Autre fait inquiétant, le phénomène gagne l'ensemble du territoire. Un tiers de ces exactions à l'encontre de pharmaciens (83,4 % de titulaires, 15,8 % d'adjoints) sont commises dans des communes de moins de 5 000 habitants, dont 35 % dans les régions Auvergne-Rhône-Alpes, Île-de-France et Pays de la Loire. Les pénuries de médicaments sont-elles à l'origine de cette recrudescence de l'agressivité des patients ? Ou celle-ci est-elle liée à la flambée des fausses ordonnances ? Si les statistiques ne permettent pas de l'affirmer, 70 % des déclarations sont néanmoins liées à un refus de dispensation.
Comme les années précédentes, l'Ordre invite les pharmaciens à déclarer tout acte dont ils sont victimes sur l'espace qui leur est dédié sur le site du CNOP. De même, il engage vivement les pharmaciens à déposer plainte afin de déclencher une procédure judiciaire et, si besoin, d’engager une intervention ordinale. À cet effet, l’Ordre facilite la démarche en orientant la victime, après sa déclaration, sur l’application « Ma Sécurité » afin qu’elle soit dirigée vers le commissariat de police ou la brigade de gendarmerie la plus proche.

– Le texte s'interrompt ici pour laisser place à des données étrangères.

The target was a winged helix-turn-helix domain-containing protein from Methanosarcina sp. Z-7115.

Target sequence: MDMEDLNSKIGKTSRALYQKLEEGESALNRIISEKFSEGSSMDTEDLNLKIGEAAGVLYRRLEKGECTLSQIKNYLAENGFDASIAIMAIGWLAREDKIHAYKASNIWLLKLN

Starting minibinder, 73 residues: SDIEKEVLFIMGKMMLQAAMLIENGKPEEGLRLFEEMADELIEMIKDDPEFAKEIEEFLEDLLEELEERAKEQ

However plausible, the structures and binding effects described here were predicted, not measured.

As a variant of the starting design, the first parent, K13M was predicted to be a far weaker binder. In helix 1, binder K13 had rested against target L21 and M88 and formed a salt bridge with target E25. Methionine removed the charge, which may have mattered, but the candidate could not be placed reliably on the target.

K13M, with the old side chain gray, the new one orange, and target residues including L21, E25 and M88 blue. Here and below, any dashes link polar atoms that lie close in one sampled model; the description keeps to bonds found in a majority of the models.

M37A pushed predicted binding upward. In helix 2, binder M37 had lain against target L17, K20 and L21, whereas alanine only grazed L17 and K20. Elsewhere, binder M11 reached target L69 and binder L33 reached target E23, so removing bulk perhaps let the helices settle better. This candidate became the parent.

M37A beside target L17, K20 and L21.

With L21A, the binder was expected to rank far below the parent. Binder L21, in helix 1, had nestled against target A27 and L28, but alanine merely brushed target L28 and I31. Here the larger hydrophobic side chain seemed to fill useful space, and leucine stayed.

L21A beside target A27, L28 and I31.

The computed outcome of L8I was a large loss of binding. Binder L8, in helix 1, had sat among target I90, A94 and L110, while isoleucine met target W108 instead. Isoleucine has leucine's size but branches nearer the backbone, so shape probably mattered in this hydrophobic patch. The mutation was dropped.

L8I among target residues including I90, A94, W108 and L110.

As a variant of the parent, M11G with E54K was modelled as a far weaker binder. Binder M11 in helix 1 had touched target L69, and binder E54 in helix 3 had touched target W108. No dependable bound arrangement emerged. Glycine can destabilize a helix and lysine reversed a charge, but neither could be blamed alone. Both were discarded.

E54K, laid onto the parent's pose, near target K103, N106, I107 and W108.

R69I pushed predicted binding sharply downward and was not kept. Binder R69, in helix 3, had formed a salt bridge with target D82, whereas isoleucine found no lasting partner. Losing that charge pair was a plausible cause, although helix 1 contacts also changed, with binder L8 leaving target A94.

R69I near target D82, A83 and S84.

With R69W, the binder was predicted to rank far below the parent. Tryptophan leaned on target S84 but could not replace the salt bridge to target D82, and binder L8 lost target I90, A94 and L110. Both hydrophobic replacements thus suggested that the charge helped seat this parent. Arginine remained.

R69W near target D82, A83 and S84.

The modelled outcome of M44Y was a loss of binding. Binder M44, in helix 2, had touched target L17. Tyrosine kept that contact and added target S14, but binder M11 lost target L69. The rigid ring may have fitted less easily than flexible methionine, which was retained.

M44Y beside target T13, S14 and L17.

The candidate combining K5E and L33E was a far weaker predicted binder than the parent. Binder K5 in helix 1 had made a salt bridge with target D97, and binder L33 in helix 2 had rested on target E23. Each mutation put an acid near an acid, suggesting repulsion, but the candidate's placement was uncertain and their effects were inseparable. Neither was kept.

En 2022, la propension des pharmaciens à porter plainte a diminué par rapport à l'année précédente, seulement 35 % s'y sont résolus et 20 % avaient l’intention de le faire. En revanche, dans près de la moitié des situations, le pharmacien n'a pas souhaité déposer plainte, « par manque de temps, par peur des représailles, par absence de l’identité de l’agresseur ou parce que le patient est connu, ou parce qu’ils l’estiment inutile ».